Where does the word "nanobody" show up in the data? Please find each such line and copy it.

*** Opening Supplied data ***

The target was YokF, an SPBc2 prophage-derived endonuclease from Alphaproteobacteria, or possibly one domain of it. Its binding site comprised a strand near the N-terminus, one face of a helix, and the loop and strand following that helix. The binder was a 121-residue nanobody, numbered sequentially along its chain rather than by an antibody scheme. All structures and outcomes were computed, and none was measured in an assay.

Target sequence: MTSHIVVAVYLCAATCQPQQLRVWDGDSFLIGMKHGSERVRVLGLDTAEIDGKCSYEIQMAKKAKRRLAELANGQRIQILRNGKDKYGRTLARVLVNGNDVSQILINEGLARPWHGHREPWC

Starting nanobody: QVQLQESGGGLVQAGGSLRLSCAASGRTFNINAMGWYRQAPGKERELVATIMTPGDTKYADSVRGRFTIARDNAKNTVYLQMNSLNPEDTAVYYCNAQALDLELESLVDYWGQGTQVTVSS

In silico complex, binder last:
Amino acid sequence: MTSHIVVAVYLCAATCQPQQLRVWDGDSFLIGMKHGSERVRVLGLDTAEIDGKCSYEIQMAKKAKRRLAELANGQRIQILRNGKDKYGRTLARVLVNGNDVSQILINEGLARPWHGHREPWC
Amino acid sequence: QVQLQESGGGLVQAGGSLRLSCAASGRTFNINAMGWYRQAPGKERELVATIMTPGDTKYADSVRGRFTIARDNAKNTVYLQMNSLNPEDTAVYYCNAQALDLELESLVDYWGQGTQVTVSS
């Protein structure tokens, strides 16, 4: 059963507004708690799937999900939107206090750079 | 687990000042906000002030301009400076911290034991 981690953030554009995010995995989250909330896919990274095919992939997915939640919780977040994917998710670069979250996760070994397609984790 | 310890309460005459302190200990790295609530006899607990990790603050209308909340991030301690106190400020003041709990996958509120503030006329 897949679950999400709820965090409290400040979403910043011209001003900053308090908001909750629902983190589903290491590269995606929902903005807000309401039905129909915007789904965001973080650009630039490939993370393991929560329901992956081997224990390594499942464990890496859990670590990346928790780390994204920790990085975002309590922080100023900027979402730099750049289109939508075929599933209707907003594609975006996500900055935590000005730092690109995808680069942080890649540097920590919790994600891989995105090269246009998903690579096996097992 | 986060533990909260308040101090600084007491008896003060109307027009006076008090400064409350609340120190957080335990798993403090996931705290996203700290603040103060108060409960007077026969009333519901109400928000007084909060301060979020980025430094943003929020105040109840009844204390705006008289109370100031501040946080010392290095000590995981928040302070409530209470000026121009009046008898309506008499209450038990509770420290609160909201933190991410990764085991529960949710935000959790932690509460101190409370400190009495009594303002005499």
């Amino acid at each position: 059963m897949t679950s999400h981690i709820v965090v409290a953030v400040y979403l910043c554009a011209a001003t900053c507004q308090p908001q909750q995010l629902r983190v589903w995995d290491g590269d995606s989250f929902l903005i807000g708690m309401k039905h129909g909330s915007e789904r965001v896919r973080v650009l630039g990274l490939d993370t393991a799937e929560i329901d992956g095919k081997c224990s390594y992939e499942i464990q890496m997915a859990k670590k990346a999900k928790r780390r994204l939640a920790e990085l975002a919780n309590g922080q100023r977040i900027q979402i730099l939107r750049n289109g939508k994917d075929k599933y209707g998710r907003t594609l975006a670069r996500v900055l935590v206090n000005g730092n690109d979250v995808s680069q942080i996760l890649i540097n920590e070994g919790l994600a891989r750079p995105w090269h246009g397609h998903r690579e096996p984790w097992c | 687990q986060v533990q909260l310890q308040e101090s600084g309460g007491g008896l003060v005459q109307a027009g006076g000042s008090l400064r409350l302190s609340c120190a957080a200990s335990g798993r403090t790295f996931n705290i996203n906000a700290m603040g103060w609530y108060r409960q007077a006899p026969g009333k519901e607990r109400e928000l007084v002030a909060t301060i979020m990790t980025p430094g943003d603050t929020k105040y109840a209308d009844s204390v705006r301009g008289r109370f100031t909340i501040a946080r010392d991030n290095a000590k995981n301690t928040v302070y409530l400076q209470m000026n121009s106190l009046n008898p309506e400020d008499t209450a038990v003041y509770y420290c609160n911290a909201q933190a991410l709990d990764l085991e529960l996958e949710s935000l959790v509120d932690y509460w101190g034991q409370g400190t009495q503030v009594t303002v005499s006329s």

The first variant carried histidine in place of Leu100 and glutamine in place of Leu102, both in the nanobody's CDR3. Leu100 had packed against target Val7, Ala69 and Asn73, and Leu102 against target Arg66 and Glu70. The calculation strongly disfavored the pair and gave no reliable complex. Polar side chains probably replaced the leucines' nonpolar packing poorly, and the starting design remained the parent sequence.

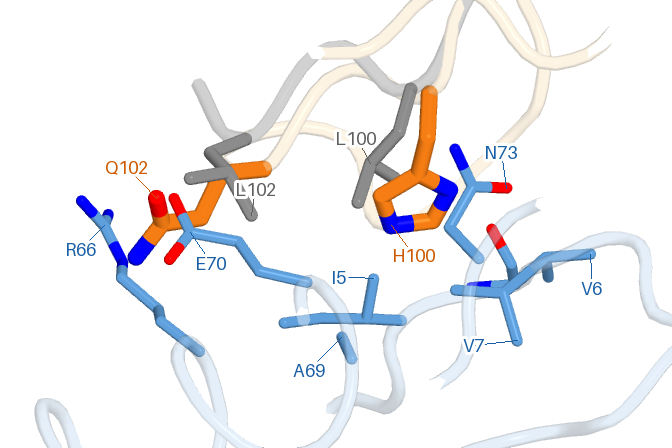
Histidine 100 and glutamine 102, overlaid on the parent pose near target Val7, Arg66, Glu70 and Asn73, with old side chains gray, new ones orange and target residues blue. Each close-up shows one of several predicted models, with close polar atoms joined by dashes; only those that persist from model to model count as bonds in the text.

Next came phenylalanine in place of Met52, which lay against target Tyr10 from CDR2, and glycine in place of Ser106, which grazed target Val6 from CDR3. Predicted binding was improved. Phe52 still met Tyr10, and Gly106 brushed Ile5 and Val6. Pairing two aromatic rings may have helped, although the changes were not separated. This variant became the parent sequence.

*** Closing Supplied data ***

Answer to the problem
The target was YokF, an SPBc2 prophage-derived endonuclease from Alphaproteobacteria, or possibly one domain of it. Its binding site comprised a strand near the N-terminus, one face of a helix, and the loop and strand following that helix. The binder was a 121-residue nanobody, numbered sequentially along its chain rather than by an antibody scheme. All structures and outcomes were computed, and none was measured in an assay.
Starting nanobody: QVQLQESGGGLVQAGGSLRLSCAASGRTFNINAMGWYRQAPGKERELVATIMTPGDTKYADSVRGRFTIARDNAKNTVYLQMNSLNPEDTAVYYCNAQALDLELESLVDYWGQGTQVTVSS
The first variant carried histidine in place of Leu100 and glutamine in place of Leu102, both in the nanobody's CDR3. Leu100 had packed against target Val7, Ala69 and Asn73, and Leu102 against target Arg66 and Glu70. The calculation strongly disfavored the pair and gave no reliable complex. Polar side chains probably replaced the leucines' nonpolar packing poorly, and the starting design remained the parent sequence.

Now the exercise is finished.